▶ _What you should do_
Once the pictures are set aside, print the records that follow exactly as written.

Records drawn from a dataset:
__________________________________________________

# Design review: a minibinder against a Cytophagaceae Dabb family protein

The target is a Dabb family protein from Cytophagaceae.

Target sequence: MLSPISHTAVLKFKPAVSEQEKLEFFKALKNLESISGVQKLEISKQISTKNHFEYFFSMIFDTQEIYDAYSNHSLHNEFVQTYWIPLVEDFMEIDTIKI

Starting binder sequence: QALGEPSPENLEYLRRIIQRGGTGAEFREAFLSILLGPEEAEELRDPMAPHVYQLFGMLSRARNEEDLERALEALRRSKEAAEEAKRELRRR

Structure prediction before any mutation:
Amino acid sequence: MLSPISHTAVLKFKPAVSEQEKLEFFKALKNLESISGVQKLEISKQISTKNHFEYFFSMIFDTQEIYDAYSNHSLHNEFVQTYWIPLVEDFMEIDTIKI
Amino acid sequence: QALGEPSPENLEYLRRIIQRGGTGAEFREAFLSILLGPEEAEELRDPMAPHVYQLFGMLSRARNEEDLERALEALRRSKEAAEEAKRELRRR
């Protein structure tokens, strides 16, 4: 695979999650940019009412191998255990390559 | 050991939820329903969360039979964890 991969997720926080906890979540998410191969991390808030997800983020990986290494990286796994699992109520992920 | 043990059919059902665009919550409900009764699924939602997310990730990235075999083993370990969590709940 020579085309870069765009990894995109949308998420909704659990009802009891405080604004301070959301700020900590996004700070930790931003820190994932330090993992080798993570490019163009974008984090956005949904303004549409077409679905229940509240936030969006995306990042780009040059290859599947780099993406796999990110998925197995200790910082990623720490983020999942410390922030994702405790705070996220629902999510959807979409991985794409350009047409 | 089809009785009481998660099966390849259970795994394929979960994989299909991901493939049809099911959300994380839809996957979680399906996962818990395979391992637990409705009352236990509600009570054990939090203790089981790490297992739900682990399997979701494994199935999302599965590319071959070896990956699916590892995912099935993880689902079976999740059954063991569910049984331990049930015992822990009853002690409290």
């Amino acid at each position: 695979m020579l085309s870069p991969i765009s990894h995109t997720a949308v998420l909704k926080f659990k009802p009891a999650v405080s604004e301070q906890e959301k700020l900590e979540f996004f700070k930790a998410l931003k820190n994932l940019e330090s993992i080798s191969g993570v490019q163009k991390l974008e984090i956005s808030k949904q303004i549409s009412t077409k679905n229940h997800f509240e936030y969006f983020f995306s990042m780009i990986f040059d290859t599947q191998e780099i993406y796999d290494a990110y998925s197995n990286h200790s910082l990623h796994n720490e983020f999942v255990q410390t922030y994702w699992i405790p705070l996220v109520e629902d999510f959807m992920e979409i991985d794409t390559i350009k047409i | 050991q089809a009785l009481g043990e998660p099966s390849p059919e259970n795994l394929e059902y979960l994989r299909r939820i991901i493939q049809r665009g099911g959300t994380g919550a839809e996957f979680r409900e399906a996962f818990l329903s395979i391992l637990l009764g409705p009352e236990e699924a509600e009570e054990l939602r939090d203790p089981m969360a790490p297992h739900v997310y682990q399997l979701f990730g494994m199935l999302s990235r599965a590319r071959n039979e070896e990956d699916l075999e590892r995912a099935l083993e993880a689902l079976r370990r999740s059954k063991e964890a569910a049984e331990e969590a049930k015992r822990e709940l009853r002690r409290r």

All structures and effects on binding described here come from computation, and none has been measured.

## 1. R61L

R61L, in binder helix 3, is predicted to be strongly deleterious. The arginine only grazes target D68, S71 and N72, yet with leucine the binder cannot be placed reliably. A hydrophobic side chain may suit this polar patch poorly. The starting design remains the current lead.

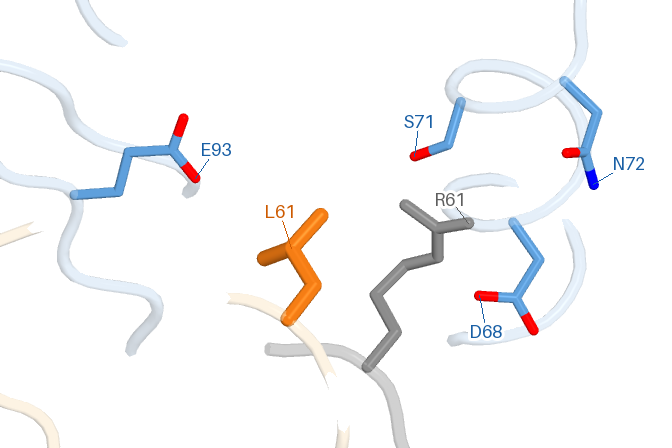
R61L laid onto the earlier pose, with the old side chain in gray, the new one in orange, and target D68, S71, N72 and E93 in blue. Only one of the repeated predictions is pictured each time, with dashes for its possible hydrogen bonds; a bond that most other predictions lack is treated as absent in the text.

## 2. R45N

__________________________________________________

▶ _Task output_
# Design review: a minibinder against a Cytophagaceae Dabb family protein

The target is a Dabb family protein from Cytophagaceae.

Target sequence: MLSPISHTAVLKFKPAVSEQEKLEFFKALKNLESISGVQKLEISKQISTKNHFEYFFSMIFDTQEIYDAYSNHSLHNEFVQTYWIPLVEDFMEIDTIKI

Starting binder sequence: QALGEPSPENLEYLRRIIQRGGTGAEFREAFLSILLGPEEAEELRDPMAPHVYQLFGMLSRARNEEDLERALEALRRSKEAAEEAKRELRRR

Structure prediction before any mutation:
Amino acid sequence: MLSPISHTAVLKFKPAVSEQEKLEFFKALKNLESISGVQKLEISKQISTKNHFEYFFSMIFDTQEIYDAYSNHSLHNEFVQTYWIPLVEDFMEIDTIKI
Amino acid sequence: QALGEPSPENLEYLRRIIQRGGTGAEFREAFLSILLGPEEAEELRDPMAPHVYQLFGMLSRARNEEDLERALEALRRSKEAAEEAKRELRRR
């Protein structure tokens, strides 16, 4: 695979999650940019009412191998255990390559 | 050991939820329903969360039979964890 991969997720926080906890979540998410191969991390808030997800983020990986290494990286796994699992109520992920 | 043990059919059902665009919550409900009764699924939602997310990730990235075999083993370990969590709940 020579085309870069765009990894995109949308998420909704659990009802009891405080604004301070959301700020900590996004700070930790931003820190994932330090993992080798993570490019163009974008984090956005949904303004549409077409679905229940509240936030969006995306990042780009040059290859599947780099993406796999990110998925197995200790910082990623720490983020999942410390922030994702405790705070996220629902999510959807979409991985794409350009047409 | 089809009785009481998660099966390849259970795994394929979960994989299909991901493939049809099911959300994380839809996957979680399906996962818990395979391992637990409705009352236990509600009570054990939090203790089981790490297992739900682990399997979701494994199935999302599965590319071959070896990956699916590892995912099935993880689902079976999740059954063991569910049984331990049930015992822990009853002690409290």
């Amino acid at each position: 695979m020579l085309s870069p991969i765009s990894h995109t997720a949308v998420l909704k926080f659990k009802p009891a999650v405080s604004e301070q906890e959301k700020l900590e979540f996004f700070k930790a998410l931003k820190n994932l940019e330090s993992i080798s191969g993570v490019q163009k991390l974008e984090i956005s808030k949904q303004i549409s009412t077409k679905n229940h997800f509240e936030y969006f983020f995306s990042m780009i990986f040059d290859t599947q191998e780099i993406y796999d290494a990110y998925s197995n990286h200790s910082l990623h796994n720490e983020f999942v255990q410390t922030y994702w699992i405790p705070l996220v109520e629902d999510f959807m992920e979409i991985d794409t390559i350009k047409i | 050991q089809a009785l009481g043990e998660p099966s390849p059919e259970n795994l394929e059902y979960l994989r299909r939820i991901i493939q049809r665009g099911g959300t994380g919550a839809e996957f979680r409900e399906a996962f818990l329903s395979i391992l637990l009764g409705p009352e236990e699924a509600e009570e054990l939602r939090d203790p089981m969360a790490p297992h739900v997310y682990q399997l979701f990730g494994m199935l999302s990235r599965a590319r071959n039979e070896e990956d699916l075999e590892r995912a099935l083993e993880a689902l079976r370990r999740s059954k063991e964890a569910a049984e331990e969590a049930k015992r822990e709940l009853r002690r409290r």

All structures and effects on binding described here come from computation, and none has been measured.

## 1. R61L

R61L, in binder helix 3, is predicted to be strongly deleterious. The arginine only grazes target D68, S71 and N72, yet with leucine the binder cannot be placed reliably. A hydrophobic side chain may suit this polar patch poorly. The starting design remains the current lead.

R61L laid onto the earlier pose, with the old side chain in gray, the new one in orange, and target D68, S71, N72 and E93 in blue. Only one of the repeated predictions is pictured each time, with dashes for its possible hydrogen bonds; a bond that most other predictions lack is treated as absent in the text.

## 2. R45N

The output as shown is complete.